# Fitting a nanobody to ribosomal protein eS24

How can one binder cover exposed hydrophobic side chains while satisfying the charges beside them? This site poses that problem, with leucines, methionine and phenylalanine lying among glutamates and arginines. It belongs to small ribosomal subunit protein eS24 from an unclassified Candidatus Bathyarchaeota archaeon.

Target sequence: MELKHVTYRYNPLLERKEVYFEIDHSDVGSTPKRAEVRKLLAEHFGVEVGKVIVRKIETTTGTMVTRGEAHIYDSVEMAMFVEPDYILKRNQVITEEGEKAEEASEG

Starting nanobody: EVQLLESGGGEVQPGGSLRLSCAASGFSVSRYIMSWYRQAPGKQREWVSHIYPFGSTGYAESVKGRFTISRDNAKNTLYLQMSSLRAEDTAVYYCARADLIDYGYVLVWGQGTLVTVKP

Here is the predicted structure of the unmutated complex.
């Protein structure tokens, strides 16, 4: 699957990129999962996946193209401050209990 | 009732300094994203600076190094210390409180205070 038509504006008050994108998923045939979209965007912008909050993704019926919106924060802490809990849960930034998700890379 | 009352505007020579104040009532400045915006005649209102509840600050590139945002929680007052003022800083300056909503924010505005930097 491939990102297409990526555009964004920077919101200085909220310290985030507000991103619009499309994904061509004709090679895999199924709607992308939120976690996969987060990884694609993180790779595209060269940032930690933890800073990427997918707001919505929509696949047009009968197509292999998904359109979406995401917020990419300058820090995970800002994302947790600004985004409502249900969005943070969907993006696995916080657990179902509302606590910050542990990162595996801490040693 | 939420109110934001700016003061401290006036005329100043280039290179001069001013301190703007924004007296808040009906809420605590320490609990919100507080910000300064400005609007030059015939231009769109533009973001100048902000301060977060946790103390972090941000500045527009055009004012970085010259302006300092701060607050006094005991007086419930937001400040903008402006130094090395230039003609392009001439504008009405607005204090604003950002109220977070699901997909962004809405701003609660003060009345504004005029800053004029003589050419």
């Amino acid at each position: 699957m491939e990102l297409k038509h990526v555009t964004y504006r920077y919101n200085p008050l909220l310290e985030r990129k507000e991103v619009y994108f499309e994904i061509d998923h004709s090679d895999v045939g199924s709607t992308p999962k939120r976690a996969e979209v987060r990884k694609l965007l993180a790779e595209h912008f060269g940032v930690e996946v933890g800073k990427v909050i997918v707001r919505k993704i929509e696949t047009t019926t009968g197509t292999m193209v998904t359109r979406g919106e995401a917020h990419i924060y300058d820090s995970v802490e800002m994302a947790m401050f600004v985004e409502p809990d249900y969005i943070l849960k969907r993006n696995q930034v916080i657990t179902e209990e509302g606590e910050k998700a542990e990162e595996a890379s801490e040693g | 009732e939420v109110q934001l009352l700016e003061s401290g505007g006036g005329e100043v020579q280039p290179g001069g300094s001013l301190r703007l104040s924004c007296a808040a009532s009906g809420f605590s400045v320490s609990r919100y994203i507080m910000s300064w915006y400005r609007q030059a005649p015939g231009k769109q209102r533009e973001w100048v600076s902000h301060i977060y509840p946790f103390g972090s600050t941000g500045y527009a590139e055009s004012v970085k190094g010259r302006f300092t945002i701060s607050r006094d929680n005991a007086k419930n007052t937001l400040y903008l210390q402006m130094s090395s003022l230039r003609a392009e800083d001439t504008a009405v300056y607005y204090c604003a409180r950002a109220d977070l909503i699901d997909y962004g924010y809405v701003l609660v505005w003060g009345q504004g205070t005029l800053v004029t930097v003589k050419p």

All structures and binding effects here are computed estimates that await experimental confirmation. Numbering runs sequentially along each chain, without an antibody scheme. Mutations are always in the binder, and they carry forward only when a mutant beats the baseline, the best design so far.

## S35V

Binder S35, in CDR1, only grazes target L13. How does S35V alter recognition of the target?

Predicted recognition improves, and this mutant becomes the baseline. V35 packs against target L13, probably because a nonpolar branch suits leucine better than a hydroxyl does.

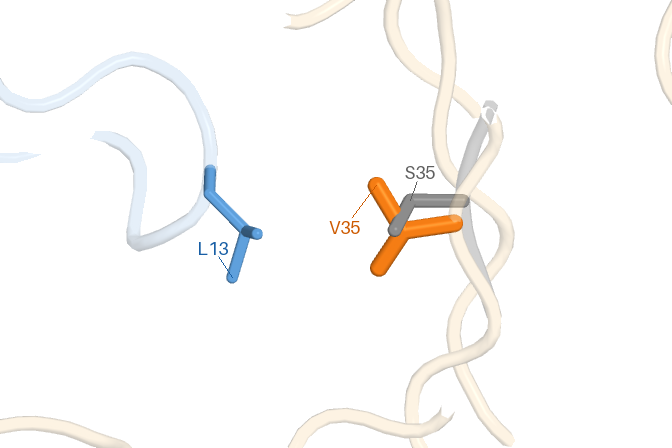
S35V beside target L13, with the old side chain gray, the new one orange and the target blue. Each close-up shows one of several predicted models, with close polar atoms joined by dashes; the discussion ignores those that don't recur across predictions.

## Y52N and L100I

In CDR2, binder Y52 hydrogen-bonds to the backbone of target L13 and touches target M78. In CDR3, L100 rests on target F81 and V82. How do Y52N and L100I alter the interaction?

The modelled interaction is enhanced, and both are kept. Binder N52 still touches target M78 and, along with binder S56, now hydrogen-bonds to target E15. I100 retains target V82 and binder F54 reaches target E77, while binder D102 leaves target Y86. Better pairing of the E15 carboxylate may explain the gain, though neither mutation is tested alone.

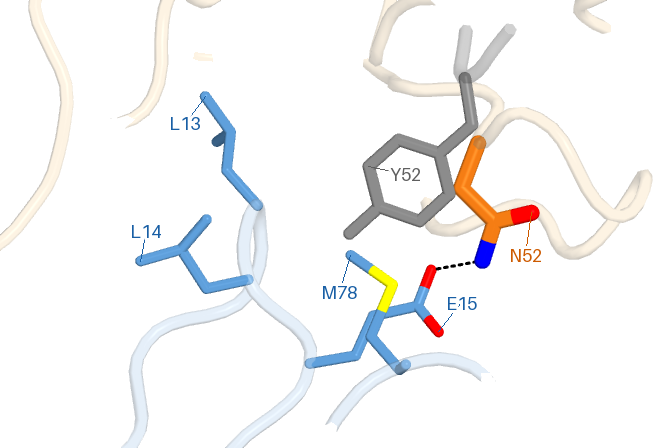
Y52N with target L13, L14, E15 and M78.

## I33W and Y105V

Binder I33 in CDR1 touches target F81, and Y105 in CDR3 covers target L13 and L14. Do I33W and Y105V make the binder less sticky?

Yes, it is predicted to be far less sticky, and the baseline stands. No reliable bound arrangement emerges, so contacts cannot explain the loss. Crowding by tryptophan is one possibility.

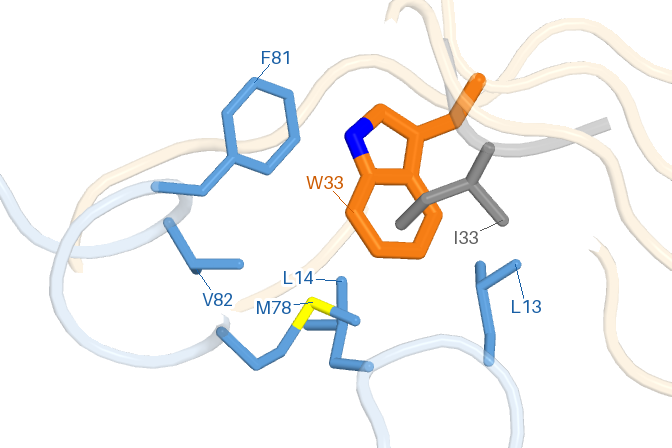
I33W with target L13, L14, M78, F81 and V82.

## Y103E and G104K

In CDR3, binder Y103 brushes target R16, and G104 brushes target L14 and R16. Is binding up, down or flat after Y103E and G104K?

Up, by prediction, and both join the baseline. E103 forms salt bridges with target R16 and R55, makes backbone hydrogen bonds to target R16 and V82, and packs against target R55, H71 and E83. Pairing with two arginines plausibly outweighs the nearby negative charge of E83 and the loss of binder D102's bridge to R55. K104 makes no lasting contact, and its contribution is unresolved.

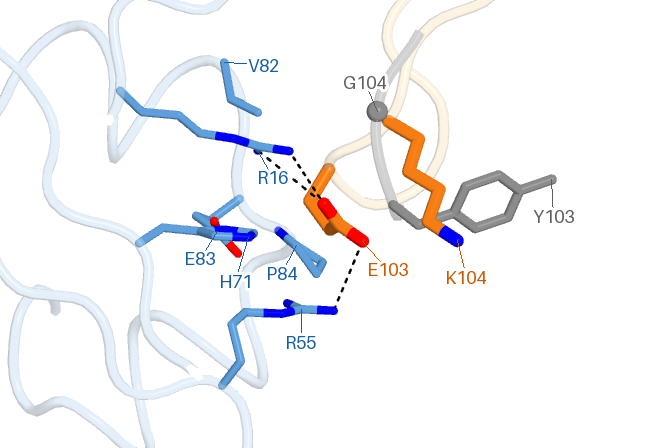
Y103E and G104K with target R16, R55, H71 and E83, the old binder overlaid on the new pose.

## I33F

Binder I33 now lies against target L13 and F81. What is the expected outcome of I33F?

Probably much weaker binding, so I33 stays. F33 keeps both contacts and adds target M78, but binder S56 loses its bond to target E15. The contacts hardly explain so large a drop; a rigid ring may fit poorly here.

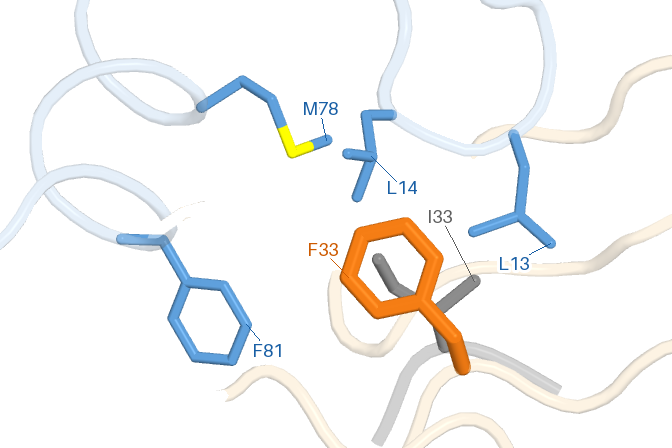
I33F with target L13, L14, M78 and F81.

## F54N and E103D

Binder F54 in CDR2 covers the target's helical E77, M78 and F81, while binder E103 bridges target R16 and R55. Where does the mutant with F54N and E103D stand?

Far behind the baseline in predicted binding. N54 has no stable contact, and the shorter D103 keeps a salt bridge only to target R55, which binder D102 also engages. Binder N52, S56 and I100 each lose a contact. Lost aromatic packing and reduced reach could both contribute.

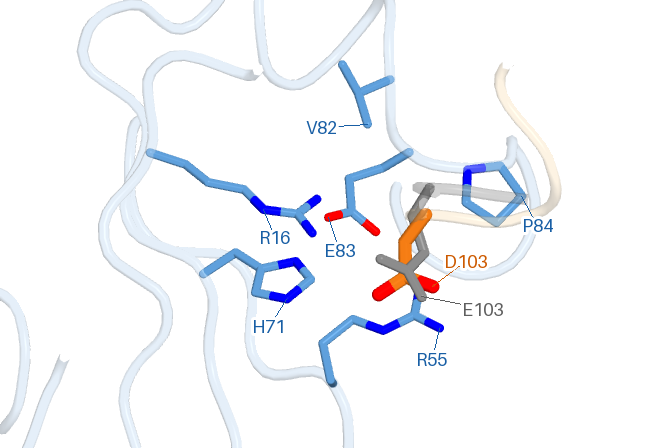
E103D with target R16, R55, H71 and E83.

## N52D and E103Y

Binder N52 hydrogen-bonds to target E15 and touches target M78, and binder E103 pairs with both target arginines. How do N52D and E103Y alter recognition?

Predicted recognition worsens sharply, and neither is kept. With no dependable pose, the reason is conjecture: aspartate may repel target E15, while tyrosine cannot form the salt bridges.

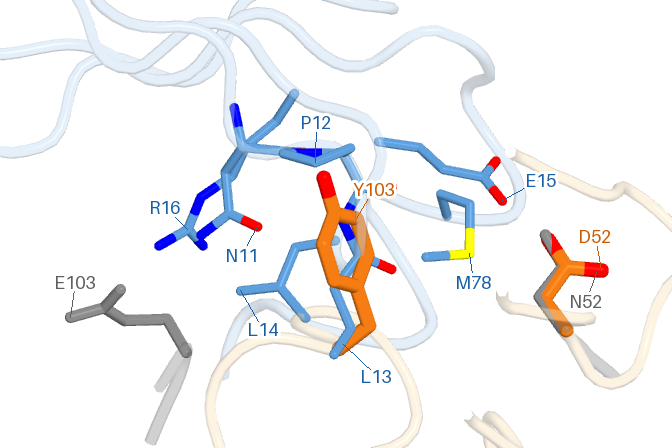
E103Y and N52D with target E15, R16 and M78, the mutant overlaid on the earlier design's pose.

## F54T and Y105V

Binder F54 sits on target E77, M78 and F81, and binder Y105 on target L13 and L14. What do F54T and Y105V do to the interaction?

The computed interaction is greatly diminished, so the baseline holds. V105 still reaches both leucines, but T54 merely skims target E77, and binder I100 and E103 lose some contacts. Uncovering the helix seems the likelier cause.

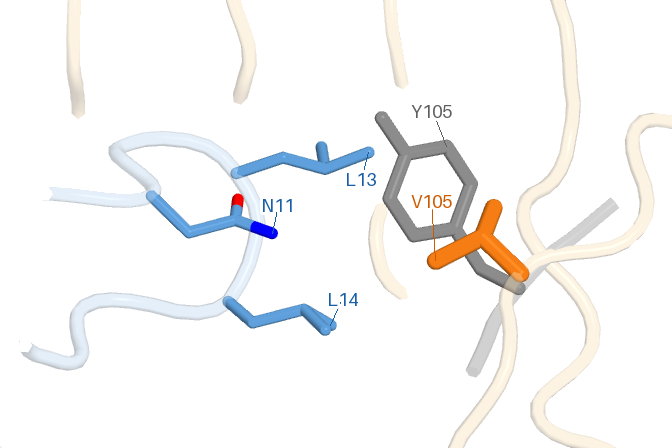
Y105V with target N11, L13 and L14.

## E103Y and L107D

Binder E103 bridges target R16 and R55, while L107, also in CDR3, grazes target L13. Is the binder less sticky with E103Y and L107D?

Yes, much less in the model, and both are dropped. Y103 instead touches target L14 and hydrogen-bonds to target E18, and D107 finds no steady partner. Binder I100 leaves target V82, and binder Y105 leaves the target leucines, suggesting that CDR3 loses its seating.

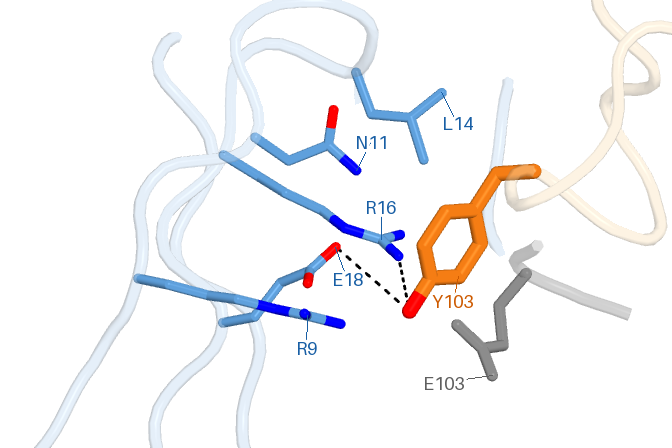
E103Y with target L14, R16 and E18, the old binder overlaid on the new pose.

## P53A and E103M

### TASK BRIEF
The answer must be all the lines above that hold the word "covers".

### SOLUTION TO THE EXERCISE
Binder I33 in CDR1 touches target F81, and Y105 in CDR3 covers target L13 and L14. Do I33W and Y105V make the binder less sticky?
Binder F54 in CDR2 covers the target's helical E77, M78 and F81, while binder E103 bridges target R16 and R55. Where does the mutant with F54N and E103D stand?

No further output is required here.